So your PI is correct that with touchdown PCR you will often get some signal that may or may not be specific. You can sort through it if you know the precise size of the predicted product and just ignore other bands but it is an issue if you don't.

As my PI would say "you can't rush quality".

Choose a few colonies & streak them out on a new plate and also set up an overnight liquid culture (with selection). Use a plasmid prep, then set up your PCR. Might even need to linearize the plasmid using a restriction digest (make darn sure that the enzyme doesn't cut in your insert).

Good luck!

Hi Katie A S Burnette so you don't do colony PCR at all?

If I understand correctly, you wouldblindly pick several colonies, grow them, isolate plasmids and from those did PCR and/or restriction?

My PI says that speed is the most important. The problem is, when it doesn't work, which in my case unfortunately doesn't lately.

Hi there. Touch-down is perfectly compatible with colony PCR. We regularly perform multiplex colony TD-PCR (at least 5 targets). It is not related to cloning though. You could add PCR enhancers and hot-start polymerase to suppress non-specific amplification and increase the detection rate.

Our standard enhancer mix is:

300mM Tetrapropylammonium chloride, 2% DMSO, 0.05mM Hydroxy naphthol blue disodium salt (final concentrations in PCR).

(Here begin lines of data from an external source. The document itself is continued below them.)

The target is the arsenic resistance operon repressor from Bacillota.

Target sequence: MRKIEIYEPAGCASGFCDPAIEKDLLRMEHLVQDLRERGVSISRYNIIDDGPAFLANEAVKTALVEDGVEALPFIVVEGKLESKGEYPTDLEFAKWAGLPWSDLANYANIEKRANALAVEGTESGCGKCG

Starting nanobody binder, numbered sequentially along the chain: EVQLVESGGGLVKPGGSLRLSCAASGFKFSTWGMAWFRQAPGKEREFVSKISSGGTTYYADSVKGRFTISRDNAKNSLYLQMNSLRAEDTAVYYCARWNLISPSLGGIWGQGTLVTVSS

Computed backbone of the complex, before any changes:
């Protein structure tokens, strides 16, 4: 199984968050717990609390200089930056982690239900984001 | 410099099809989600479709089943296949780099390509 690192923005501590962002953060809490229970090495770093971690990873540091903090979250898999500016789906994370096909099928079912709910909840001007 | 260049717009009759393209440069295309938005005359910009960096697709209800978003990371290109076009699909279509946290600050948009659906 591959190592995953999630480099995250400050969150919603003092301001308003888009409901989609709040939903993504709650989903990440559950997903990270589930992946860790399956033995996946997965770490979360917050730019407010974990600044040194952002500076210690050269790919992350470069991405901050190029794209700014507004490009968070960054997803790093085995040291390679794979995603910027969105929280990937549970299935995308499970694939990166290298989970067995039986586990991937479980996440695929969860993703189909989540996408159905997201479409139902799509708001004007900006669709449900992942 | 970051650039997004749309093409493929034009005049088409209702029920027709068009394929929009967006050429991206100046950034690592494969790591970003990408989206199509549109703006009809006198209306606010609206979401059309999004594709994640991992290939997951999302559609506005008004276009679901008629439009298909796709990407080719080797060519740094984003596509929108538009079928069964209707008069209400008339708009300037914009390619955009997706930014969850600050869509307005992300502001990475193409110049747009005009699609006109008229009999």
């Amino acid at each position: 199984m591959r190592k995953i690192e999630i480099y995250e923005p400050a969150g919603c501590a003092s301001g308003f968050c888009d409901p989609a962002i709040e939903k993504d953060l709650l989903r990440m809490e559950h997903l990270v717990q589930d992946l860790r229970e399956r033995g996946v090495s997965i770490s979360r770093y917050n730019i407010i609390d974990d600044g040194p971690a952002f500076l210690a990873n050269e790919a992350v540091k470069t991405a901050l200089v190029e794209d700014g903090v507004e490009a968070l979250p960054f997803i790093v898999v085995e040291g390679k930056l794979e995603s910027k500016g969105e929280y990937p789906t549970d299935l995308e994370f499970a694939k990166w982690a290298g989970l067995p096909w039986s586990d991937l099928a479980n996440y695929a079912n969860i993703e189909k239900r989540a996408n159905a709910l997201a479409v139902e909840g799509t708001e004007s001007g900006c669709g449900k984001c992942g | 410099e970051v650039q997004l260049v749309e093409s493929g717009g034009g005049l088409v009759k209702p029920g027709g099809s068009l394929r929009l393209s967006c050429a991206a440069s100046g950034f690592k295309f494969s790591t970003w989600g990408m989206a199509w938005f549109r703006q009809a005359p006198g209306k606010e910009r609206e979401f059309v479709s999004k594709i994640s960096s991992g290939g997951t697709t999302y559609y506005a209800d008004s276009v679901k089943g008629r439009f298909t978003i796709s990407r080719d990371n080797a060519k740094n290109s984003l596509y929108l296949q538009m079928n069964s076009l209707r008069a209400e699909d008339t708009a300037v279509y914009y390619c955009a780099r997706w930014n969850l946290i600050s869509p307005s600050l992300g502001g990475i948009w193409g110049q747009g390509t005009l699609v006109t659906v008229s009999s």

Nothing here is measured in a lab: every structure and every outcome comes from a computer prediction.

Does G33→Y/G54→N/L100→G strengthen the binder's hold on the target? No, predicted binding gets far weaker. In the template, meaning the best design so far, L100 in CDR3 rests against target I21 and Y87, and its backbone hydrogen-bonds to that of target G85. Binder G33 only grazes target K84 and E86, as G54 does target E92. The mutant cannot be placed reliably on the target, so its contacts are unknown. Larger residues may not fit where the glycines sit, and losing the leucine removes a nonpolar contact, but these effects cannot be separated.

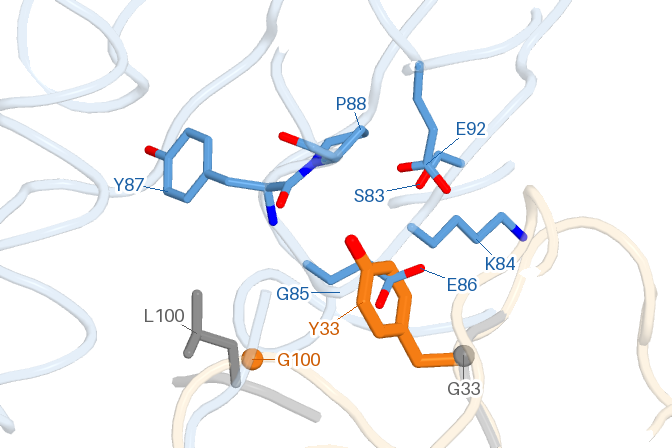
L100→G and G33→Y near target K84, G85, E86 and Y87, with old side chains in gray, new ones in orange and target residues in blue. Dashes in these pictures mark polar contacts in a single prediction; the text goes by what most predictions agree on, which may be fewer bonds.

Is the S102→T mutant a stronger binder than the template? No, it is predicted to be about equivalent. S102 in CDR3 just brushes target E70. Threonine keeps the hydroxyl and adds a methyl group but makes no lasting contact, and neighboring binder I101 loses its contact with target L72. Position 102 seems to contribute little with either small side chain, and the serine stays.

Wouldn't it be simpler to use primers targeting the vector sequence either side of the cloning site? Then there would be no issue of conditions, except possibly extension time.

Hi Andrew Jenkins ,

unfortunately, we clone 6+ kb. Last time I tried to amplify 5 kb or so with OneTaq from NEB, but it didn't work (although it could be because of primers, I haven't checked again yet).

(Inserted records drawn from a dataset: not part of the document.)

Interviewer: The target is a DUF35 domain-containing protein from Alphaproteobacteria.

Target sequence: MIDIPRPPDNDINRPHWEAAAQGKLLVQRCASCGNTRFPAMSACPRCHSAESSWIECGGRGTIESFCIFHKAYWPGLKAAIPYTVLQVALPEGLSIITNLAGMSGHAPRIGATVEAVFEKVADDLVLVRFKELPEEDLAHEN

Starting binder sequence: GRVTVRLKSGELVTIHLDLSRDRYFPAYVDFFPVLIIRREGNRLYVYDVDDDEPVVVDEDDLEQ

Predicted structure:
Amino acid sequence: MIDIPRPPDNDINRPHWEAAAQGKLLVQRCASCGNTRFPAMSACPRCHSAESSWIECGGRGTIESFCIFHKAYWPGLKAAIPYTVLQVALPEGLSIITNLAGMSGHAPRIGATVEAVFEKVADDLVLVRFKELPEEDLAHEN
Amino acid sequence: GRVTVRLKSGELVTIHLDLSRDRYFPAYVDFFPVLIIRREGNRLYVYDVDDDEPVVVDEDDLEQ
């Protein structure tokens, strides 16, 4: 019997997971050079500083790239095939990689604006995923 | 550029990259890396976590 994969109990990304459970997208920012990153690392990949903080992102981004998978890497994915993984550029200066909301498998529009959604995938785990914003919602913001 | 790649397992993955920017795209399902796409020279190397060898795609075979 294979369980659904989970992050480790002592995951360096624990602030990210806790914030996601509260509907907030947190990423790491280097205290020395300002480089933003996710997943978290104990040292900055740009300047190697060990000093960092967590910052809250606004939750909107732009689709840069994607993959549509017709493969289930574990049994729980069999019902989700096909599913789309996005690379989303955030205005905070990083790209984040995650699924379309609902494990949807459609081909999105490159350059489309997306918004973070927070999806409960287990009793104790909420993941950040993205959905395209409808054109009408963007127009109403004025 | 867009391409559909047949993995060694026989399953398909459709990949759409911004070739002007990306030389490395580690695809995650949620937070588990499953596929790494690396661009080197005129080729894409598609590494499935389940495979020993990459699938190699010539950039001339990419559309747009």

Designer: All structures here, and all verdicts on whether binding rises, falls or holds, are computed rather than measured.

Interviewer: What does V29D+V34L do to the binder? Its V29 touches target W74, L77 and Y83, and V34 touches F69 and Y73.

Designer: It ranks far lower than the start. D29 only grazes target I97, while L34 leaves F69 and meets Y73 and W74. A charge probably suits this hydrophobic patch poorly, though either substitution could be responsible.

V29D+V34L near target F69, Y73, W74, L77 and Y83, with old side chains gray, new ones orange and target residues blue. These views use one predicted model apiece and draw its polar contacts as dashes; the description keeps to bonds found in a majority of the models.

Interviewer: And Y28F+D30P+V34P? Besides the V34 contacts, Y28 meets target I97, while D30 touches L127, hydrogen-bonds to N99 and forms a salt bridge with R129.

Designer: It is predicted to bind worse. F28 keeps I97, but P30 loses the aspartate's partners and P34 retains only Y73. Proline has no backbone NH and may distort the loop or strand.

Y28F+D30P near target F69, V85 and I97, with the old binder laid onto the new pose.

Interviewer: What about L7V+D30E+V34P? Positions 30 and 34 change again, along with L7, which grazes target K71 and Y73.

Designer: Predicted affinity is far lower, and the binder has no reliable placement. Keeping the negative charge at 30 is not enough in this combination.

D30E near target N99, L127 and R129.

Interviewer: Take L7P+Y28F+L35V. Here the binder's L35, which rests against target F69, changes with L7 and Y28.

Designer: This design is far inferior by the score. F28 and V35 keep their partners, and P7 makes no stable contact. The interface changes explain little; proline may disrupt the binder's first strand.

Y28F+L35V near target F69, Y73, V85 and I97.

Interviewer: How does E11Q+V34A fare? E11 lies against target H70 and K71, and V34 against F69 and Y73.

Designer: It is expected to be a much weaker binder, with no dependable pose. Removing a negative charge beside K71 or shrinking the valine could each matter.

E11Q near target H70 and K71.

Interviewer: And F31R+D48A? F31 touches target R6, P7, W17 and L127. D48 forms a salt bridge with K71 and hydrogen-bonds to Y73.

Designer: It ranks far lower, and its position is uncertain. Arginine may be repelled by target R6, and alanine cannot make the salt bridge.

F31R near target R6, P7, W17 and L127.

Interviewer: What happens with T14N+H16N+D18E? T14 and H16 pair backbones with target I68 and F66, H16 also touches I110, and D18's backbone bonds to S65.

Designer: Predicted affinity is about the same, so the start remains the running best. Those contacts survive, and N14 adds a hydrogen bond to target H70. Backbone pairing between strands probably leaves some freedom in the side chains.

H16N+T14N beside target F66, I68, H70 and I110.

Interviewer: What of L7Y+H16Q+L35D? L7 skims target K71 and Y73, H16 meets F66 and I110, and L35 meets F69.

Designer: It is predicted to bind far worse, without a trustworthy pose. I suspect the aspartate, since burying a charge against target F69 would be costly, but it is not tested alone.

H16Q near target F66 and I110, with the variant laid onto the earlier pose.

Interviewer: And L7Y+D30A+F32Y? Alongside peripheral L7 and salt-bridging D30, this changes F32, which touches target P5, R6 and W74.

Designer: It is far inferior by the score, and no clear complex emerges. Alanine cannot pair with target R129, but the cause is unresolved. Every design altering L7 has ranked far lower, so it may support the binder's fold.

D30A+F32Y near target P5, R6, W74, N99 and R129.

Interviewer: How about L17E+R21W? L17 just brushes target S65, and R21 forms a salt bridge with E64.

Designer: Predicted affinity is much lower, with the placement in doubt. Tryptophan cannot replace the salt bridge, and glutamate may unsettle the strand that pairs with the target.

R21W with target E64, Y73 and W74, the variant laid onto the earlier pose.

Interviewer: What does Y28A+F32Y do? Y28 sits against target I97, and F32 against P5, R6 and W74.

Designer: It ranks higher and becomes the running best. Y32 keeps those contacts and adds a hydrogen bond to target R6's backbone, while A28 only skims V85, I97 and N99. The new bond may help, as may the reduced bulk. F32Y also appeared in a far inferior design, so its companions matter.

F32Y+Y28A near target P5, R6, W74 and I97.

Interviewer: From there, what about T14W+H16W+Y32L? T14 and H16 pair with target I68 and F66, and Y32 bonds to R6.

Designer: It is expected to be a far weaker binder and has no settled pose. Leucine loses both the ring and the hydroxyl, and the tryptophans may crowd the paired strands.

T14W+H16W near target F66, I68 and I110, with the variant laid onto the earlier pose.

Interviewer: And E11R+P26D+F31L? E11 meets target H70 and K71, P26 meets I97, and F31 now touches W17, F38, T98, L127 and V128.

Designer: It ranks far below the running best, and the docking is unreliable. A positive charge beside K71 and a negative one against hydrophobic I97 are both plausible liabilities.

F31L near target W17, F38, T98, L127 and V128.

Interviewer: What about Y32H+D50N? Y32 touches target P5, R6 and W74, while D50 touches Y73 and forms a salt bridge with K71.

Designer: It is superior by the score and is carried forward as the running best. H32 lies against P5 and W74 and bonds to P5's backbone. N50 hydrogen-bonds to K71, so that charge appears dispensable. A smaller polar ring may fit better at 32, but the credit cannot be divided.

There are at least two reasons why you should use proofreading polymerase and not Taq for that purpose. First, Taq has a very high error rate, and second, the PF enzymes perform very well in Long-range PCR. Some can amplify >30kb. The last time we did cloning we amplified 6.5kb plasmid with this enzyme https://eurx.com.pl/product/e2960/

Hi Ivan Nikolaev Ivanov ,

thank you for your insight. However, now I'm talking about colony PCR. For cloning, I use of course proofreading polymerases.

If your insert is as big as you say, why not just do a rapid plasmid prep and run a gel?

Tomáš Hluska I never do colony PCR, and certainly not from the original selection plate. The rate of false positives (and false negatives) mean it's usually just a waste of time.

Yes, I would randomly pick a few colonies to streak out & set up a liquid prep. I'd rather spend 1 day setting up cultures & the next doing a plasmid prep & PCR knowing that I can have confidence in my results.

I've never had issues with false positives (or false negatives). The data speak for themself.

If your colony PCR fails or you end up screening out false positives, I'm betting it takes you more than just 1 day to get things working.

But, I know other folks get colony PCR to work. They do set up liquid cultures or pick from a streak plate.